Home, Living in the Moment

Hello Here

On the brink of leaving this home for the next (inshallah), and I still don’t know what I’m after. Place? Family? Community? Safety? The list is long and it changes with the breeze.
 
Ambiguous purpose calls for simple acts. I turn to my son and say, “Let’s go outside.”
 
These days, he joins me. This is new. It used to be a struggle, cajoling and begging before demanding or giving up. Now, he pounds down the stairs, “I’ll put her leash on! Here, let me!” He throws open the sliding glass door and calls her with his quasi wolf-whistles. She is suspicious of his intentions but ducks inside, unable to resist the word “walk.”
 
Flexi-leash in hand, Bug races down the driveway dragging the dog. She tosses a few desperate glances back at me but I’m no help to her now. Bug has finally learned to slow long enough to let her have a break for her bladder. It rarely lasts past the last drop so she forgoes all olfactory temptations gets down to business. They lope down the swath of grass between the fences. At the bottom where the year’s accumulated leaves lay in drifts, Bug snaps off her leash and she tears off into the trees. He squeals in delight and tramps after her, knee-deep in brambles.
 
The dog is the leader but doesn’t know it. Winding and snoofling through brown tangles, she takes us on a looping journey up and back down the hillside. Scattered clumps of daffodils poke their way up into patches of sun and purplish flowers unfurl from buried brush. Light threads its way down through dry spindles scratching the sky. I carry a plastic shopping bag and collect the crumpled cans and muck-filled Corona bottles that peek up through the leaves.
 
I follow Bug. Bug follows the dog. The dog follows her nose. We come upon a creek snaking out from under a neighbor’s chicken wire fence. Across the way is a clutch of bamboo as high as a rooftop. It bends against the breeze. The road beyond is near enough to keep me vigilant. Bug fords the brook with a single leap and slips up the muddy bank beyond. He picks his way through the deep green flutes, swishing them low. Feathered leaves stroke the water’s golden skin.
 
“I’m in the bamboo jungle! There is a tornado coming! Get out of the storm, Mommy!” I duck across and hide with him in the cool dark there. Cars roar just feet from our back and I holler the dog back from the roadside. She bounds into the creek, splashing us with wet silt.
 
When it is time to go, we gather leash and garbage and assorted leafy treasures. I urge. Bug dawdles. The dog drips. Eventually we shimmy into a dry creek-bed and follow the tracks of raccoons and deer back to the trail into our neighborhood.
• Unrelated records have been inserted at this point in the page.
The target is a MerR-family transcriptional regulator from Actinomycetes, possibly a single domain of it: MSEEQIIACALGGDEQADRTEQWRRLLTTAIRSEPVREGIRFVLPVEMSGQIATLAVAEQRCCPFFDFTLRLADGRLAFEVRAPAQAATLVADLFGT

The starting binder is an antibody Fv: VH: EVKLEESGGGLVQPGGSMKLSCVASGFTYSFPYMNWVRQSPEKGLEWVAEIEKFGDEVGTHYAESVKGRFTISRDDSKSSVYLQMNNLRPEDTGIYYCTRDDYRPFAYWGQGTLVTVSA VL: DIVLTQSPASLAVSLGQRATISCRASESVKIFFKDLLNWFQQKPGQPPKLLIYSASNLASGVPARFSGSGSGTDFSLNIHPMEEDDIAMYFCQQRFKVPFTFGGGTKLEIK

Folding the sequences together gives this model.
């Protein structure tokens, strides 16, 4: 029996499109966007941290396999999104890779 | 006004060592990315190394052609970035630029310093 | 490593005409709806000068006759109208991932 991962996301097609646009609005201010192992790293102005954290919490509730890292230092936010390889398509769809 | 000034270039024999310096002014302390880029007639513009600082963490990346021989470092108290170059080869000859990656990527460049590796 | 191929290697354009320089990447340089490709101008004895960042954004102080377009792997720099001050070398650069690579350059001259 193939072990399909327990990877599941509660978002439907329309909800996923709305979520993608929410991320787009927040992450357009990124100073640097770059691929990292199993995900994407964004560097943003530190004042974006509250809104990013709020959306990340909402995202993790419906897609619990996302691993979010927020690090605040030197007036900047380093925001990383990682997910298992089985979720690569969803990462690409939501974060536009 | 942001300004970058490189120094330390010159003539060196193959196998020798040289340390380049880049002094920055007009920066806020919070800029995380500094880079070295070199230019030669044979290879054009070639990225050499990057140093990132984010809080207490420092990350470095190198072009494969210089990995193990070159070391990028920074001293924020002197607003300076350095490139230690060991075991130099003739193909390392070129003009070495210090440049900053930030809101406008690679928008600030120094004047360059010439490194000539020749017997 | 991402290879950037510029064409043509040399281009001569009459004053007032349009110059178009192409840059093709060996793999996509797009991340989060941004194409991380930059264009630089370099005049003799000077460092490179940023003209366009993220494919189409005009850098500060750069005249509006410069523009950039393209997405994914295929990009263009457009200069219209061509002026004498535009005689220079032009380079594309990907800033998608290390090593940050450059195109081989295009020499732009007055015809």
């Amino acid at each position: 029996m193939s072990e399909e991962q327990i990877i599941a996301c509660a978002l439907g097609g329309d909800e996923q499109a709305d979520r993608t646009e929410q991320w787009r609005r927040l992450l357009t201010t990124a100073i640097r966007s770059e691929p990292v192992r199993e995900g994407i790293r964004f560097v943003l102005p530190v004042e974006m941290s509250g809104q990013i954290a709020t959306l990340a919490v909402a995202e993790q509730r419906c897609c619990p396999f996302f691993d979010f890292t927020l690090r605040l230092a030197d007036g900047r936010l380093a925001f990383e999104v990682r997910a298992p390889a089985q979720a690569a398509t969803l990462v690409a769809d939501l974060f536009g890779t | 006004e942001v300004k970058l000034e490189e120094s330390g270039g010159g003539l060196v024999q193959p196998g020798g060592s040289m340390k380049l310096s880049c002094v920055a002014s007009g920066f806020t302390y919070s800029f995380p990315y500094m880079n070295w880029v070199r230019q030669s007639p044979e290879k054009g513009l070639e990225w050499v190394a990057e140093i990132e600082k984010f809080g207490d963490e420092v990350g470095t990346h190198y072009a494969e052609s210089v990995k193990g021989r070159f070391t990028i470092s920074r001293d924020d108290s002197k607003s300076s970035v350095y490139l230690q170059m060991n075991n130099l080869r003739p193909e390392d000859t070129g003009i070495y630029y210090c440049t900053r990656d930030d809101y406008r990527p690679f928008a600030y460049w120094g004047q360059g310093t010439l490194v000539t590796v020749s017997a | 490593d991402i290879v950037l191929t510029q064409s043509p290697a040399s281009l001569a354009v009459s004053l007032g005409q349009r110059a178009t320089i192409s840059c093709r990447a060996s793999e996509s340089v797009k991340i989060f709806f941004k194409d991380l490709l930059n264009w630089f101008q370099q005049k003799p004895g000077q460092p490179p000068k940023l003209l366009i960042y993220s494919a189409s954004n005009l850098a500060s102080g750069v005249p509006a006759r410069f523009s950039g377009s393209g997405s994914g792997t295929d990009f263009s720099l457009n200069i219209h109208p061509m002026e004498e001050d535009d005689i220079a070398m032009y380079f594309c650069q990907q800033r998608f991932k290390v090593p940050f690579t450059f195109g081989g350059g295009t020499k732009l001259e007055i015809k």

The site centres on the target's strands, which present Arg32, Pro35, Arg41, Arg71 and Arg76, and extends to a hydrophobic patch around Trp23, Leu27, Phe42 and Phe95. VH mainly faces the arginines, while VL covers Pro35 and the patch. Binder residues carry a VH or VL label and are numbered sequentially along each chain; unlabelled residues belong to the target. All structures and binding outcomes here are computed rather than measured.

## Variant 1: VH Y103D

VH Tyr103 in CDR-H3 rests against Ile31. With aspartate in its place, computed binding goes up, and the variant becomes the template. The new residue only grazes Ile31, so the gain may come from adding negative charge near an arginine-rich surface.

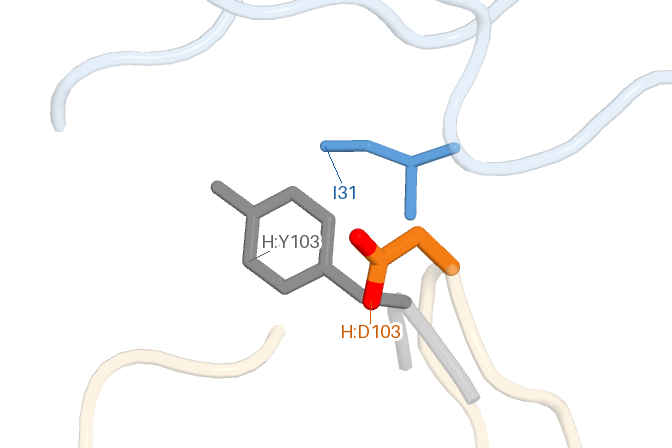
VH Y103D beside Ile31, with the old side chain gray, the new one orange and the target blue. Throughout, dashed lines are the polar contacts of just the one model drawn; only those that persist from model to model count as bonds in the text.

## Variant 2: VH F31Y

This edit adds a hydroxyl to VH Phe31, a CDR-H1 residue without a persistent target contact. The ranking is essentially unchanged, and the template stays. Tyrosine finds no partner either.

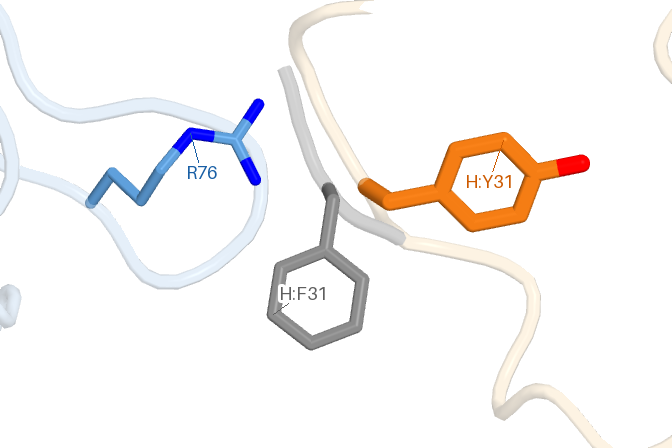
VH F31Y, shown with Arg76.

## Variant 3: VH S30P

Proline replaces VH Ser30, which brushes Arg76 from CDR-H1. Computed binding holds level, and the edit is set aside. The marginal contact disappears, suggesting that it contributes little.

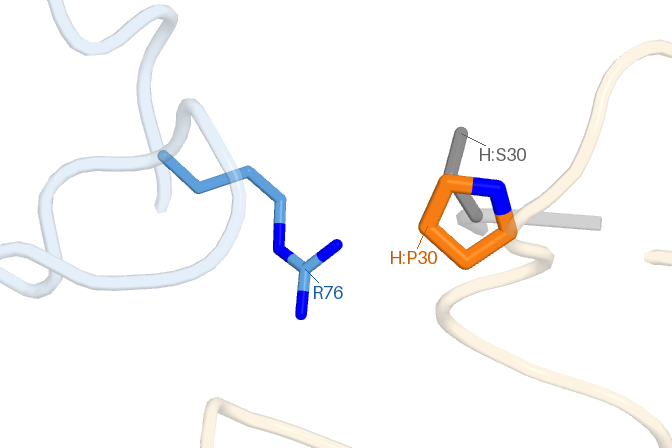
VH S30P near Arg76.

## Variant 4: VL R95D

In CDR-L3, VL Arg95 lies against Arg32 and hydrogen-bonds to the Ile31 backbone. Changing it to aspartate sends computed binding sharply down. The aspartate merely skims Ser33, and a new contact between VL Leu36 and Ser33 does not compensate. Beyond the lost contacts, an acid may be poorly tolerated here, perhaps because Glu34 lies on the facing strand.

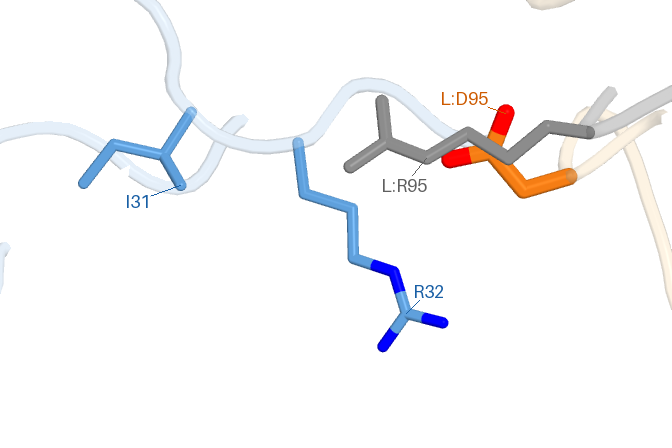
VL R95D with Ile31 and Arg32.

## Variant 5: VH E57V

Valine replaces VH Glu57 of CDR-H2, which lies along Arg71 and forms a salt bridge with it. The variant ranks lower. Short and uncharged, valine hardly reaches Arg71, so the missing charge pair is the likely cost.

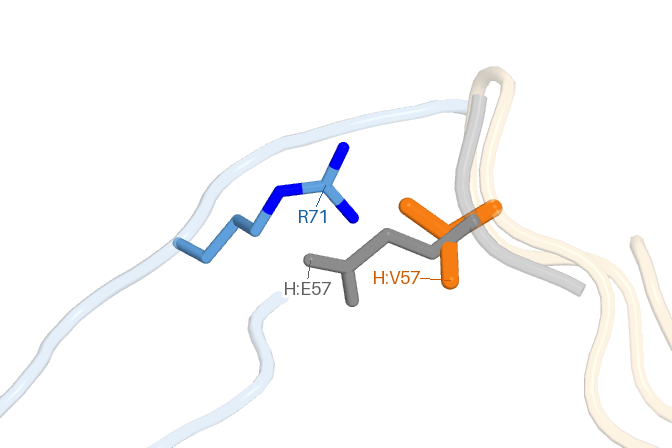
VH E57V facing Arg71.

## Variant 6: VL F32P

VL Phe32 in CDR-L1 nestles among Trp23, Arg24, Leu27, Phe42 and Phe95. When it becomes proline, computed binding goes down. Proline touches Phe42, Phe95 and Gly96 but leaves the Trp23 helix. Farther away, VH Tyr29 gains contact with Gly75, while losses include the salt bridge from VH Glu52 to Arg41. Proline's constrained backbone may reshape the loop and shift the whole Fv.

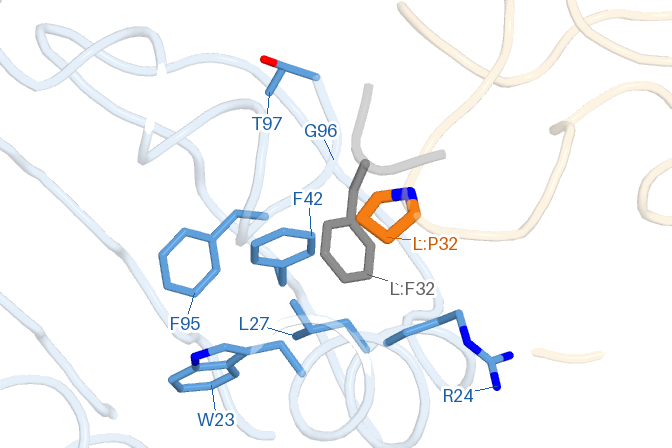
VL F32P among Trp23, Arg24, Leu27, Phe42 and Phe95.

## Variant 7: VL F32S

Just as we start up the hill, we turn and see a strange sight. In all our years of walking here, we have never come across such a thing.
 
A boy.
 
He is making his jerky way over the buried roots up to a log that bridges the dry trench. His black hair and pale skin trace a ghostly curve over the hillside. He looks up and sees us. I wave. He pauses then waves back. Bug and dog and I are poised on the forest edge ready to go home.
 
“One second, Mom,” Bug says. And he is off. He plows straight through the weeds and pricker bushes and heads straight uphill. The boy leaps off the log, starts to climb, and then slows. Bug is talking to him. He turns and responds. In a blink, they are deep into it. By the time I have gotten the dog turned and have approached the pair, they are discussing the bamboo forest and the forts up on hilltop that some older kids built years ago. “We come in here all the time,” the boy says.
 
“So do I!” Bug cries.
 
They talk pets. Neighbors. Teachers. Movies. Books. The boy is into the Warriors series and Bug is reading JK Rowling. I hang back and marvel at their ease. They compare notes on the best scenes from the last Harry Potter movie. Bug seeks and seeks a common footing. The boy, a few years older, is happy to oblige. They giggle about an explosion at a quidditch match then giggle some more when the dog grunts and tries to lick the boy’s hand off.
 
The sun is sinking and it is past time for dinner. Bug manages to tear himself away. We plod back up the swath of grass. Bug watches the boy return to his own porch and join a group of children there. A grown man sees us and waves a big Hullo. I return the greeting.
 
“We come in here all the time,” the boy had said. We had never seen him, yet here he was. We have paid attention to this place for years without looking for anything. The dog’s nose has been a truer guide than our own intention. Only in today’s purposeless looking do we stumble upon what we didn’t know we’d been after: a person who shares our place and a similar way of wandering through it.
 
My son’s bold delight stuns me. Even with no idea what he will find, he bridges the distance to meet what glances against his sense of wonder. Call it innocence. Call it courage. Whatever it is, in our new home (inshallah), may that wide-open not-looking to guide us to what we seek.